Records supplied below:

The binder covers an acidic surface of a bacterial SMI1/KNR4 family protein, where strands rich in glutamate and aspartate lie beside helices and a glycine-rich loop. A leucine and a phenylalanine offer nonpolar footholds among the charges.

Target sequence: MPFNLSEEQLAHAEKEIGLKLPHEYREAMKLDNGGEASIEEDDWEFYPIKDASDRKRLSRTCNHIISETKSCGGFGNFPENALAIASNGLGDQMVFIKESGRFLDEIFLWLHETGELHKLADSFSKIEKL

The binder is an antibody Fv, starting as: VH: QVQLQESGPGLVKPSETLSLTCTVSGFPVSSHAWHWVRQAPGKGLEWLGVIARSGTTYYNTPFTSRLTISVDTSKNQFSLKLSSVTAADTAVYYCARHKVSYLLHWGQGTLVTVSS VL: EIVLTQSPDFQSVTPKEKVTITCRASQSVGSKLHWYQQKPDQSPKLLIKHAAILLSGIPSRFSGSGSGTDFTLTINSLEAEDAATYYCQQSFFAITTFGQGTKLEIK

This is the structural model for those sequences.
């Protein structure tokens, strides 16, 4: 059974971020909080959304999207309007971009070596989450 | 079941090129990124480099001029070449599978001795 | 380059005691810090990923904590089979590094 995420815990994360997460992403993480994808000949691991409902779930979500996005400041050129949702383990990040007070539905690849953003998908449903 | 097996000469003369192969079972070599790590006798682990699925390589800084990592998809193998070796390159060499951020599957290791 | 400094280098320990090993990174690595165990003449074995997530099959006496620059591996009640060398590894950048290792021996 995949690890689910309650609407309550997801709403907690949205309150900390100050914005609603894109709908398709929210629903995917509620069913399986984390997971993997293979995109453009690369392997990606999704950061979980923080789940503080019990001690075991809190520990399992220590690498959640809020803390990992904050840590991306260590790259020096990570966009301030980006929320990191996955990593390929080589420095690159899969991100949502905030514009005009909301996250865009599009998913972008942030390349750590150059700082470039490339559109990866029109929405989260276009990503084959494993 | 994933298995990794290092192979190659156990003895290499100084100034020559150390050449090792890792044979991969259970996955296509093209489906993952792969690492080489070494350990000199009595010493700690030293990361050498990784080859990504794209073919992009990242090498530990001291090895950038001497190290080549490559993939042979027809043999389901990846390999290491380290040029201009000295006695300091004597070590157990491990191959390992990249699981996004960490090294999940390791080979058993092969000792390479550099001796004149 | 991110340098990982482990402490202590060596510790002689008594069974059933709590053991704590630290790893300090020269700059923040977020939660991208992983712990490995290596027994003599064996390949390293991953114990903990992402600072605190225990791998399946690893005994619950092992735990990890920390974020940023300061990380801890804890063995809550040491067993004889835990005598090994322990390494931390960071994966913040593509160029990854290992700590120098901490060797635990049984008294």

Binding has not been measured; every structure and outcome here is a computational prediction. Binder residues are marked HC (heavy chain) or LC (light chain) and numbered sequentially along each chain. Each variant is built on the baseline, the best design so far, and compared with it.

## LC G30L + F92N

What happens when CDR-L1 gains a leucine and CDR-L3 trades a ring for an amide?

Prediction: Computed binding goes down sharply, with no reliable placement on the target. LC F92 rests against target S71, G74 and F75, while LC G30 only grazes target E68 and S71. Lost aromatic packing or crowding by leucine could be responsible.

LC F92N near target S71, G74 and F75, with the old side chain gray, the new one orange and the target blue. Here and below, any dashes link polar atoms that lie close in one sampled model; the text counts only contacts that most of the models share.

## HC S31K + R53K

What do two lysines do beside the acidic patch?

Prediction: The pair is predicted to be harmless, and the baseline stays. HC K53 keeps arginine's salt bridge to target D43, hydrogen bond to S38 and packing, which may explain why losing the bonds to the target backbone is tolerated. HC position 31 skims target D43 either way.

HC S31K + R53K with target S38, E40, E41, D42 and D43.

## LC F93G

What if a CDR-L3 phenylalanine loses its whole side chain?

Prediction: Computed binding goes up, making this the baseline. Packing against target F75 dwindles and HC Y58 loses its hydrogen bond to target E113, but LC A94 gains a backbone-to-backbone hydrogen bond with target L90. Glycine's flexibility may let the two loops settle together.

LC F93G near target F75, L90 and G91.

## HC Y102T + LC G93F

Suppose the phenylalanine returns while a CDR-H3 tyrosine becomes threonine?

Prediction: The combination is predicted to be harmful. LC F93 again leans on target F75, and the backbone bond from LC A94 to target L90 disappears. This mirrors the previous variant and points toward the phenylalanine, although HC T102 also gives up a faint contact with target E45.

End of Records supplied.

— Work to be completed —
The answer is the run of lines above from the line containing "Prediction: Computed binding goes up, making" through the line containing "Suppose the phenylalanine", copied exactly and alone.

— Expected answer —
Prediction: Computed binding goes up, making this the baseline. Packing against target F75 dwindles and HC Y58 loses its hydrogen bond to target E113, but LC A94 gains a backbone-to-backbone hydrogen bond with target L90. Glycine's flexibility may let the two loops settle together.

LC F93G near target F75, L90 and G91.

## HC Y102T + LC G93F

Suppose the phenylalanine returns while a CDR-H3 tyrosine becomes threonine?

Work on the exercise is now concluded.